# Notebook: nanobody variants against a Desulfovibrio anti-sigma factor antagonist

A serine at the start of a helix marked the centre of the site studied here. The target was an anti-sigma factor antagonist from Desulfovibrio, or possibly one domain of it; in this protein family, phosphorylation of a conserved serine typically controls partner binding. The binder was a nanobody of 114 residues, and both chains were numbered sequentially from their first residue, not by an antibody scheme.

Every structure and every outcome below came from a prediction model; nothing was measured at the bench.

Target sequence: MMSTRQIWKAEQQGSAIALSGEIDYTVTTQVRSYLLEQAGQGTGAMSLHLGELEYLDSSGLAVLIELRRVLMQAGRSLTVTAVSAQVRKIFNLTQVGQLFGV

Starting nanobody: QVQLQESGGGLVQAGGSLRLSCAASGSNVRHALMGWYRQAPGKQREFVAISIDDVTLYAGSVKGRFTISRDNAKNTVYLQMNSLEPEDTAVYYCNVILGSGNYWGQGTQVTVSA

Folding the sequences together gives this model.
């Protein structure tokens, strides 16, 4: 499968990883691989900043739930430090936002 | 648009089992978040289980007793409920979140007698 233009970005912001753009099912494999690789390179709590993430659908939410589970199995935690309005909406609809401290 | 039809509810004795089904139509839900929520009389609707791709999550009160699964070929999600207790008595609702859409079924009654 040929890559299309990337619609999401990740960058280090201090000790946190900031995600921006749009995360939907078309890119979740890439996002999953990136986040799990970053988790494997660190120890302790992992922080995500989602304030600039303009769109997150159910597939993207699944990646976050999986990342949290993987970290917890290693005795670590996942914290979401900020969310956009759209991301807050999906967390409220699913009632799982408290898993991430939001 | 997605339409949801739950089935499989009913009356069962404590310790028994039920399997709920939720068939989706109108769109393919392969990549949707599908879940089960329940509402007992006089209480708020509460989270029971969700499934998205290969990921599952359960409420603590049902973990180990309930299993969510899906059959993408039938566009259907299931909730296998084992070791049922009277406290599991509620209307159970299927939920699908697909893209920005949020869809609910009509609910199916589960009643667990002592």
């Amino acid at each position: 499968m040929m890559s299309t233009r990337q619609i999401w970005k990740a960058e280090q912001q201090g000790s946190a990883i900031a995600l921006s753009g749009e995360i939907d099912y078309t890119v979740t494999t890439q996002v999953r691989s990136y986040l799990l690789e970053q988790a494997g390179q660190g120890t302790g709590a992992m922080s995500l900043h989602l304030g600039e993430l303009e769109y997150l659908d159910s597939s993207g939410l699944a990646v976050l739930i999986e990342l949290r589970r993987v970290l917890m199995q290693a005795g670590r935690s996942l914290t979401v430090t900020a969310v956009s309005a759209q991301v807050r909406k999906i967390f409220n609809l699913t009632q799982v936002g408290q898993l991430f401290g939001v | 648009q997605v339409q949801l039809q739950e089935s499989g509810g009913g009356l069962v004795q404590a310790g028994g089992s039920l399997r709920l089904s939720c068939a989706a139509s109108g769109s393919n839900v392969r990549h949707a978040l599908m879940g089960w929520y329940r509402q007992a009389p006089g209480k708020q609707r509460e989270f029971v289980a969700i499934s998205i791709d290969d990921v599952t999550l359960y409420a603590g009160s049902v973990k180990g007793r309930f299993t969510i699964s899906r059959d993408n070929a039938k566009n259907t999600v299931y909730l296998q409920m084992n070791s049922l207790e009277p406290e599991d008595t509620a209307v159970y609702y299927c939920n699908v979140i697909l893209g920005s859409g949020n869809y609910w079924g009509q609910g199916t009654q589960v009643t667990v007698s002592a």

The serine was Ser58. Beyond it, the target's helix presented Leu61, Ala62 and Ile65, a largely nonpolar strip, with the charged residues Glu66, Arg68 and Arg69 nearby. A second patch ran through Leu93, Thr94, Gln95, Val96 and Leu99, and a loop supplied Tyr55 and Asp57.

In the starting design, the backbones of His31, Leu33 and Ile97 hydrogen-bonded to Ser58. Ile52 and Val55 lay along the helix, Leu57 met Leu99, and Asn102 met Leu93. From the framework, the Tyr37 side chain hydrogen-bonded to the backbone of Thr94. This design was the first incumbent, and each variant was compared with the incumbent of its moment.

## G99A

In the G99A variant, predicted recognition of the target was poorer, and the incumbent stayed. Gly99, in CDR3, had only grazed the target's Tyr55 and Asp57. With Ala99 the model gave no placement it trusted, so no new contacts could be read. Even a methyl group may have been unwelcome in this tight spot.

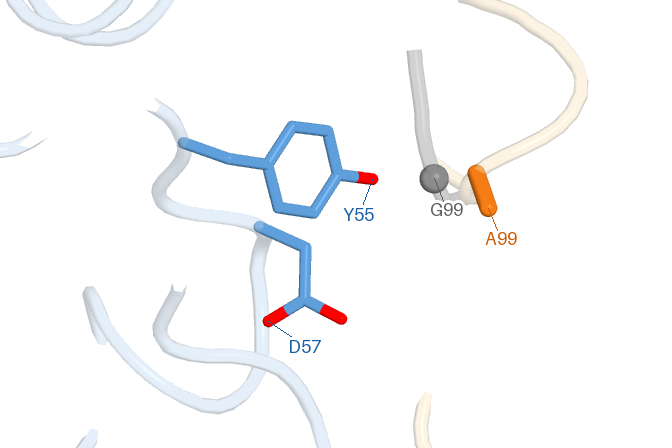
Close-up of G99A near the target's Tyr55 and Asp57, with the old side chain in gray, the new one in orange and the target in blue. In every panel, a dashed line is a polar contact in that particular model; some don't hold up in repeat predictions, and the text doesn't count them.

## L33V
————————
What to do. Copy the material above word for word, taking the first line, the line containing "Folding the sequences", and every line between them, and nothing else.

Output of the exercise.
# Notebook: nanobody variants against a Desulfovibrio anti-sigma factor antagonist

A serine at the start of a helix marked the centre of the site studied here. The target was an anti-sigma factor antagonist from Desulfovibrio, or possibly one domain of it; in this protein family, phosphorylation of a conserved serine typically controls partner binding. The binder was a nanobody of 114 residues, and both chains were numbered sequentially from their first residue, not by an antibody scheme.

Every structure and every outcome below came from a prediction model; nothing was measured at the bench.

Target sequence: MMSTRQIWKAEQQGSAIALSGEIDYTVTTQVRSYLLEQAGQGTGAMSLHLGELEYLDSSGLAVLIELRRVLMQAGRSLTVTAVSAQVRKIFNLTQVGQLFGV

Starting nanobody: QVQLQESGGGLVQAGGSLRLSCAASGSNVRHALMGWYRQAPGKQREFVAISIDDVTLYAGSVKGRFTISRDNAKNTVYLQMNSLEPEDTAVYYCNVILGSGNYWGQGTQVTVSA

Folding the sequences together gives this model.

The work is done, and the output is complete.